▶ Instructions to follow:
Establish how many lines in the material below include the word "SDDDDEEEEEEEAEALIASLVRDYFRYGPAEAVEILKALRREKGFSYKKAAKAALKLQKSAESPRERQAASMLLLMLISLLFEERQQ", then give the count alone.

━━━━━━━━

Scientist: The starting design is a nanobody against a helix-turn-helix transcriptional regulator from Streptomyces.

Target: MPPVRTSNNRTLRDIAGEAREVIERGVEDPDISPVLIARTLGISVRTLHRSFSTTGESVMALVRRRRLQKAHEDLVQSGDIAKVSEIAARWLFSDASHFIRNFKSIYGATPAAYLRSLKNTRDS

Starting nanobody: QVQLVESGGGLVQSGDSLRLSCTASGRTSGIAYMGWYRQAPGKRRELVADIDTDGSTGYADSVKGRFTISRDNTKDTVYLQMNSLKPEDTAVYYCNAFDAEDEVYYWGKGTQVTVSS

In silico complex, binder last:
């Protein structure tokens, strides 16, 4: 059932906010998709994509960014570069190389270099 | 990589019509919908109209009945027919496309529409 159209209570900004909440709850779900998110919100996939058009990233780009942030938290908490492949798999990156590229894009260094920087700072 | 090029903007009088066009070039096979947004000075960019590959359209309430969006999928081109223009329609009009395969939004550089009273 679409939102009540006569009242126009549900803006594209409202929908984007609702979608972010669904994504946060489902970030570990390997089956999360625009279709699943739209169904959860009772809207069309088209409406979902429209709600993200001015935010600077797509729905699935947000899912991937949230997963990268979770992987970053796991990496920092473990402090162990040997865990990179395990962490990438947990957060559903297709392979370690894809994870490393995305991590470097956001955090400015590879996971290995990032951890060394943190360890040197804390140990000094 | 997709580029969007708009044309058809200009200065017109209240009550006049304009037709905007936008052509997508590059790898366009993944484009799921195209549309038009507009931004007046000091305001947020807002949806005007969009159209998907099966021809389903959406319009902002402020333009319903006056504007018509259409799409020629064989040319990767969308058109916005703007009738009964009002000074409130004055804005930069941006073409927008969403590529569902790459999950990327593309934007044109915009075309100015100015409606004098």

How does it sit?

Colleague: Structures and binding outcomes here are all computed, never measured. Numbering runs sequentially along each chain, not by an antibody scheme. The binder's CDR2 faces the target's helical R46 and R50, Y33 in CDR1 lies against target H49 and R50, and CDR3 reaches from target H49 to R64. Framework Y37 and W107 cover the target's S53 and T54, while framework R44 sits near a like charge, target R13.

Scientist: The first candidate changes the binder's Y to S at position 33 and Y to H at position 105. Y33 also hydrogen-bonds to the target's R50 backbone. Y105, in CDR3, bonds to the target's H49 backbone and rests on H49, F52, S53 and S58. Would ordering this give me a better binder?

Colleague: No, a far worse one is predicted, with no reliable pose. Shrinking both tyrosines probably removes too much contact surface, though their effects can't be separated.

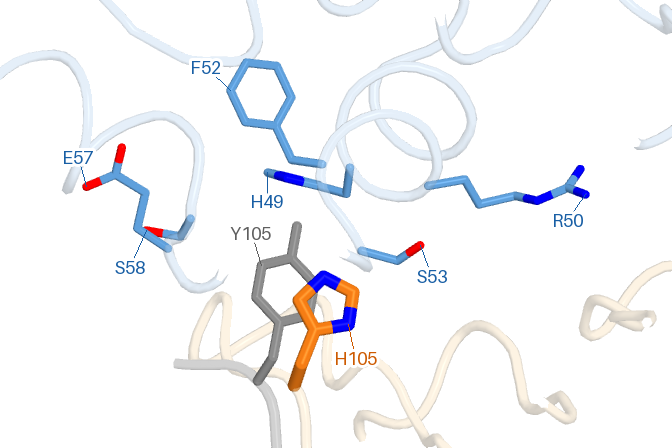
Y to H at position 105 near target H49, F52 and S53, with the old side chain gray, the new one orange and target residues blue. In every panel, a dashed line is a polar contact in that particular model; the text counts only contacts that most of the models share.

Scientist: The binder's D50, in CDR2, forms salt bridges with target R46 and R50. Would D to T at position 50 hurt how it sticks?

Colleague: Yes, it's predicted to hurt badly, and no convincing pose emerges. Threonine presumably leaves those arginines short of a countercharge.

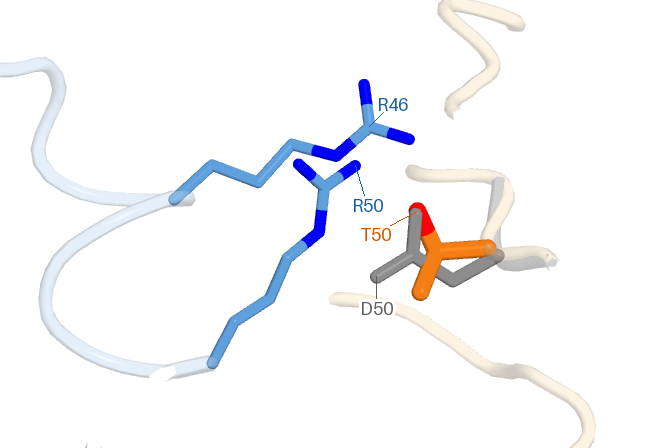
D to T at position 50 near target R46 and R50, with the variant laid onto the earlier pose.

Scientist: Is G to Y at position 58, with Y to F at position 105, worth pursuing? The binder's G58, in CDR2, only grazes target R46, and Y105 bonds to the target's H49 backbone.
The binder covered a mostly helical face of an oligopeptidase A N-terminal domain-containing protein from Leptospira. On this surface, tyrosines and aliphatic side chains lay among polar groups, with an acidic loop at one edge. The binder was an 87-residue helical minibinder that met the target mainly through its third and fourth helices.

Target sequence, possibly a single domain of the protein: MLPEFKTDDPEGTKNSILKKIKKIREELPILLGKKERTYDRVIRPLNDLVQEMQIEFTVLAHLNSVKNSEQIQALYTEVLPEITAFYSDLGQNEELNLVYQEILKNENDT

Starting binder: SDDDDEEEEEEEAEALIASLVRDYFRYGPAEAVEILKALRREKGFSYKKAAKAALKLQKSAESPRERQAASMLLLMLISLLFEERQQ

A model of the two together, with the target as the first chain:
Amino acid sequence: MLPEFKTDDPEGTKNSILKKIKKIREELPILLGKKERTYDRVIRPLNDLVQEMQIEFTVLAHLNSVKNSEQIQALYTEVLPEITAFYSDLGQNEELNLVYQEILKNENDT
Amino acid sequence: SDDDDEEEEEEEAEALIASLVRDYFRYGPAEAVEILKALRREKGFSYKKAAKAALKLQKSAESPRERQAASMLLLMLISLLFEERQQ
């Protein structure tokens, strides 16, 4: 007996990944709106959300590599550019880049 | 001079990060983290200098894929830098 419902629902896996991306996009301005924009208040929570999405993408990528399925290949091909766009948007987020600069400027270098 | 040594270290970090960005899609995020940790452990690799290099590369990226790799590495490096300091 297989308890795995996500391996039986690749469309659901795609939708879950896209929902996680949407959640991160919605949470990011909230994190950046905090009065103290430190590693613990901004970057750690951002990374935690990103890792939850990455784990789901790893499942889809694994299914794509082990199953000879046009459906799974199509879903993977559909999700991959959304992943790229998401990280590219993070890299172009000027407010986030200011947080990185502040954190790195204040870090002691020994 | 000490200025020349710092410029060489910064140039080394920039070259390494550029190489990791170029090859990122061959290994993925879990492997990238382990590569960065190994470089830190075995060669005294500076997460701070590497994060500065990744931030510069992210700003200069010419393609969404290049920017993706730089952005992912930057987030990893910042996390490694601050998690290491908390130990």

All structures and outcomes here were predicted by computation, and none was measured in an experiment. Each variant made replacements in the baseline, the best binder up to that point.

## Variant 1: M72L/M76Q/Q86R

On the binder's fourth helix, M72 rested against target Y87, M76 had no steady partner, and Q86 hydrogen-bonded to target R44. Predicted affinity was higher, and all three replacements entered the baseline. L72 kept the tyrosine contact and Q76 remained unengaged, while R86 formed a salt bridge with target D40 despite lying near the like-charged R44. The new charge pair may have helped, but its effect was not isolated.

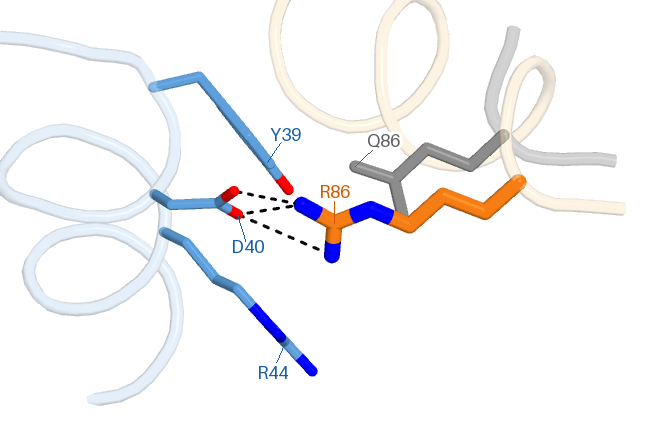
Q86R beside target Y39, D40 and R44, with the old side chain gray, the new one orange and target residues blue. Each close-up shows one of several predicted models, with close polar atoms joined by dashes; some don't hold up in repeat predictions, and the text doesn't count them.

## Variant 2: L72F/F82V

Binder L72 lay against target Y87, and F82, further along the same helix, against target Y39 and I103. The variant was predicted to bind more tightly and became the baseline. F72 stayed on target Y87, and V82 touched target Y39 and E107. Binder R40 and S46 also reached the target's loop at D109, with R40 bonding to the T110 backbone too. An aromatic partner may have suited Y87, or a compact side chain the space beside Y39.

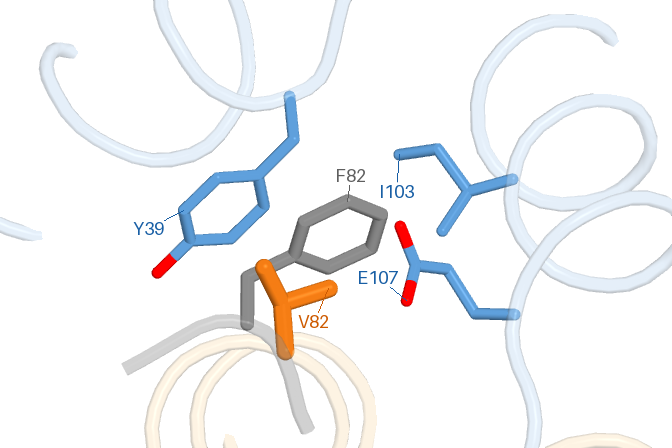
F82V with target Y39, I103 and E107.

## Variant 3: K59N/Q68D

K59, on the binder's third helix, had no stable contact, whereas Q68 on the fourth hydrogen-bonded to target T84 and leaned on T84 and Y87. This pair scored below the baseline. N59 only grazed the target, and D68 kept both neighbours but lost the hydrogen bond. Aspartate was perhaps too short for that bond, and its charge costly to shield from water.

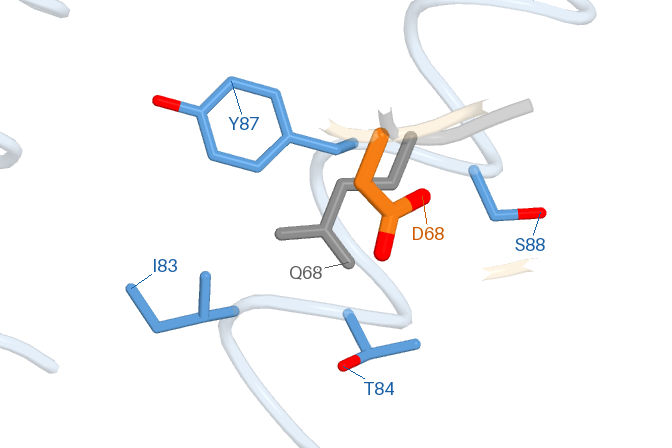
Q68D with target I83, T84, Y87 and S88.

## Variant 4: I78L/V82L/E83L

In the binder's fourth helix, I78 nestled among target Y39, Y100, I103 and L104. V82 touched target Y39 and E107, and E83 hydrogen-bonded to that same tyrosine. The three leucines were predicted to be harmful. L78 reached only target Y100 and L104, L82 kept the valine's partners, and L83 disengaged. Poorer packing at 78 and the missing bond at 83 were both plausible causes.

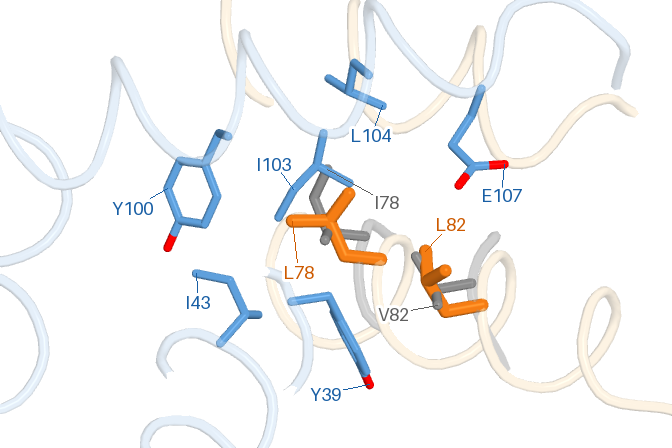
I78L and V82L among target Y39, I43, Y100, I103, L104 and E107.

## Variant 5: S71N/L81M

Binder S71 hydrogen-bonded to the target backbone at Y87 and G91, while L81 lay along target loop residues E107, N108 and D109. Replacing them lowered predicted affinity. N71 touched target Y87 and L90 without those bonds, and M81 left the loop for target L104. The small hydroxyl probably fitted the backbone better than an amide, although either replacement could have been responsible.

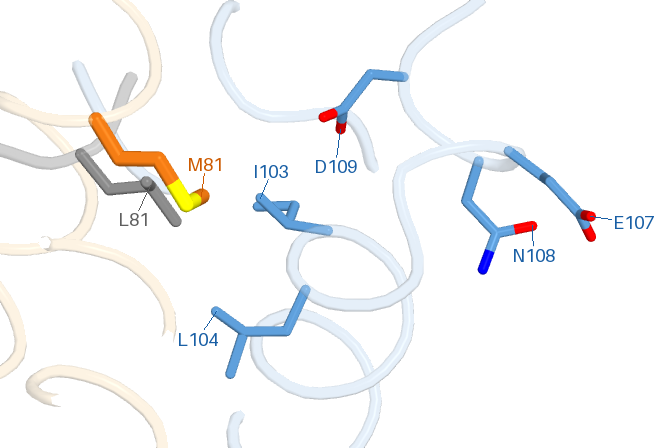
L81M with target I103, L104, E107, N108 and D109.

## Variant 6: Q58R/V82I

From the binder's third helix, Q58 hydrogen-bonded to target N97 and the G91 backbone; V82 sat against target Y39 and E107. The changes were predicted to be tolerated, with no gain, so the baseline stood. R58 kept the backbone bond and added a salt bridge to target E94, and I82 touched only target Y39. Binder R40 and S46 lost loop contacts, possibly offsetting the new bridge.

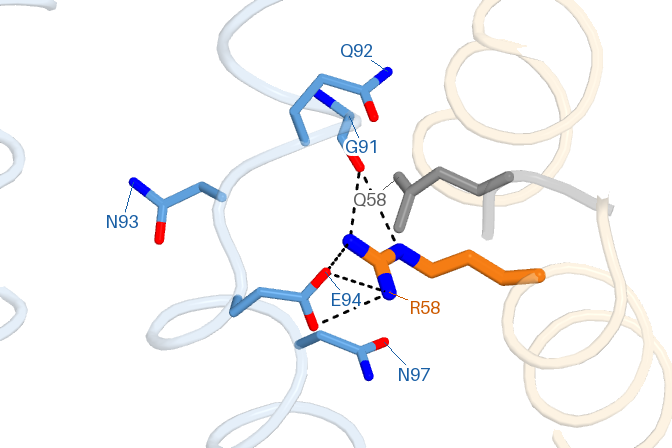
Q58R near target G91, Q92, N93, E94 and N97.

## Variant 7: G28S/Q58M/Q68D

━━━━━━━━

▶ Expected answer:
2